Clinical Significance of Granulomas in Crohn’s Disease: A Systematic Review and Meta-analysis.

Clinical Significance of Granulomas in Crohn’s Disease: A Systematic Review and Meta-analysis.

J Gastroenterol Hepatol. 2019 Sep 14;:

Authors: Hong SW, Yoon H, Shin CM, Park YS, Kim N, Lee DH, Kim JS

Abstract
BACKGROUND AND AIM: Epithelioid granuloma is one hallmark used to histologically diagnose Crohn’s disease (CD). However, the clinical significance of granulomas in CD is unclear. Therefore, we performed a meta-analysis to compare the clinical features with CD according to the presence of granulomas.
METHODS: A literature search in PubMed, EMBASE, and Cochrane databases was performed on manuscripts published until Oct 2018. We included studies that met the following inclusion criteria; (1) patient: patients with CD; (2) exposure: granulomas on the pathology; (3) comparator: no granulomas; (4) outcomes: disease location, disease behaviour, perianal disease, disease activity, use of biologics, and CD-associated hospitalization, surgery.
RESULTS: Nineteen studies met our inclusion criteria.
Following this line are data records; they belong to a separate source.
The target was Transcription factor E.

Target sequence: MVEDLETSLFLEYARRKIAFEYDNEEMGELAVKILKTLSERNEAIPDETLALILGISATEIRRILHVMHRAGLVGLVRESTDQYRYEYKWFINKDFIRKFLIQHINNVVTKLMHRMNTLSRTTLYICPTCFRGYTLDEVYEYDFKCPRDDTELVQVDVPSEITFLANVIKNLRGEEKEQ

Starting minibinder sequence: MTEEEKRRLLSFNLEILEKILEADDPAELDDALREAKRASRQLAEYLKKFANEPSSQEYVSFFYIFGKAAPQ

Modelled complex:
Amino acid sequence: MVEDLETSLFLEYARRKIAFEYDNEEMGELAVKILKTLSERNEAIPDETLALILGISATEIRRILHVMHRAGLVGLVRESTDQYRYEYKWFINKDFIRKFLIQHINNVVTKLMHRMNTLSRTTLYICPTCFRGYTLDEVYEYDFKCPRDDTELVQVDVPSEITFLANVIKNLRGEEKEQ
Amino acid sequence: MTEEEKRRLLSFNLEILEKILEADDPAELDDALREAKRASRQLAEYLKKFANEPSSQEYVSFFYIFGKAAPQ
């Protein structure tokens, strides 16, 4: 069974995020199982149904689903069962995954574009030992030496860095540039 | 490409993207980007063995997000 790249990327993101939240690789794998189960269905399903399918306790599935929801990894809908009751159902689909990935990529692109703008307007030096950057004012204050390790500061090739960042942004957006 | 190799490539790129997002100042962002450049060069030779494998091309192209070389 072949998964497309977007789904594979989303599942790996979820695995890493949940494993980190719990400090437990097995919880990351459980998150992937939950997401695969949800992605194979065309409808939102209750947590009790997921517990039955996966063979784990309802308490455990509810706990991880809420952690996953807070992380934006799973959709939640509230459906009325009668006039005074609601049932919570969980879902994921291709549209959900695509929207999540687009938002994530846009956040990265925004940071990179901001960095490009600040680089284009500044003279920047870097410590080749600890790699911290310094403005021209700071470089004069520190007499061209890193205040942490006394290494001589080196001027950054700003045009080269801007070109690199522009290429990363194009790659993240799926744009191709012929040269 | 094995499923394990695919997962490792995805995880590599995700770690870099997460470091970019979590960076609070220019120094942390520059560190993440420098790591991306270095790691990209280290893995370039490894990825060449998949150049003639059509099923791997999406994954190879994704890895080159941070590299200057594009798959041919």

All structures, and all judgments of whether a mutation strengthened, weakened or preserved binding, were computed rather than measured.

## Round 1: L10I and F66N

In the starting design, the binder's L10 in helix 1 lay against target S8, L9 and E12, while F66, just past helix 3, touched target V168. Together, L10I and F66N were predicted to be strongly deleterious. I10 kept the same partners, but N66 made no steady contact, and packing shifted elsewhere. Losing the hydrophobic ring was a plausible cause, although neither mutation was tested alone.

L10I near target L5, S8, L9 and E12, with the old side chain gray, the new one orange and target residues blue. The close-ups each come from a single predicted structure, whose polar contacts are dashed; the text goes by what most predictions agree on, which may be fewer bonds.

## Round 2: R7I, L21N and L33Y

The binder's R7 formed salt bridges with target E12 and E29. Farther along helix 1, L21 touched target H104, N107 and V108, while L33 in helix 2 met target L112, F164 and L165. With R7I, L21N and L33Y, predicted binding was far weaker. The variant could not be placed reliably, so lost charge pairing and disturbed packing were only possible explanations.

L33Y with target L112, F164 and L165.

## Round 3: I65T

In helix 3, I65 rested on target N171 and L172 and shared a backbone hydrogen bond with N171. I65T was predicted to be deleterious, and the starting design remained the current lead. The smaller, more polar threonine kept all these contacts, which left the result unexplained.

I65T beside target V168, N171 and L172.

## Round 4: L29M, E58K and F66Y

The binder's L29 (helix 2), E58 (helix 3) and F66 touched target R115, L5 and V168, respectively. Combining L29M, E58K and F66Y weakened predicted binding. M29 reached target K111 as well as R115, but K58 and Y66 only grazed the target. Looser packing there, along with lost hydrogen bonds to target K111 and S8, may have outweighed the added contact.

Granulomas in CD patients were associated with a higher proportion of ileocolonic disease (odds ratio [OR] 1.49, 95% confidence interval [CI]: 1.21-1.83), a higher proportion of upper gastrointestinal disease (OR: 2.25, 95% CI: 1.28-3.95), a higher proportion of penetrating behaviour (OR: 1.48, 95% CI: 1.09-2.01), a higher prevalence of perianal disease (OR: 2.15, 95% CI: 1.48-3.11) and a higher severity index at presentation (standardized mean difference [SMD]: 0.20, 95% CI: 0.09-0.32). In addition, use of biologics was significantly higher in CD patients with granulomas compared to without granulomas (OR: 1.66, 95% CI: 1.07-2.59). The presence of granulomas was significantly associated with CD-associated hospitalization (OR: 3.88, 95% CI: 1.44-10.49), but not with CD-associated surgery.
CONCLUSIONS: Clinical features in CD patients were significantly different according to the presence of granulomas. It may indicate a more aggressive phenotype of CD.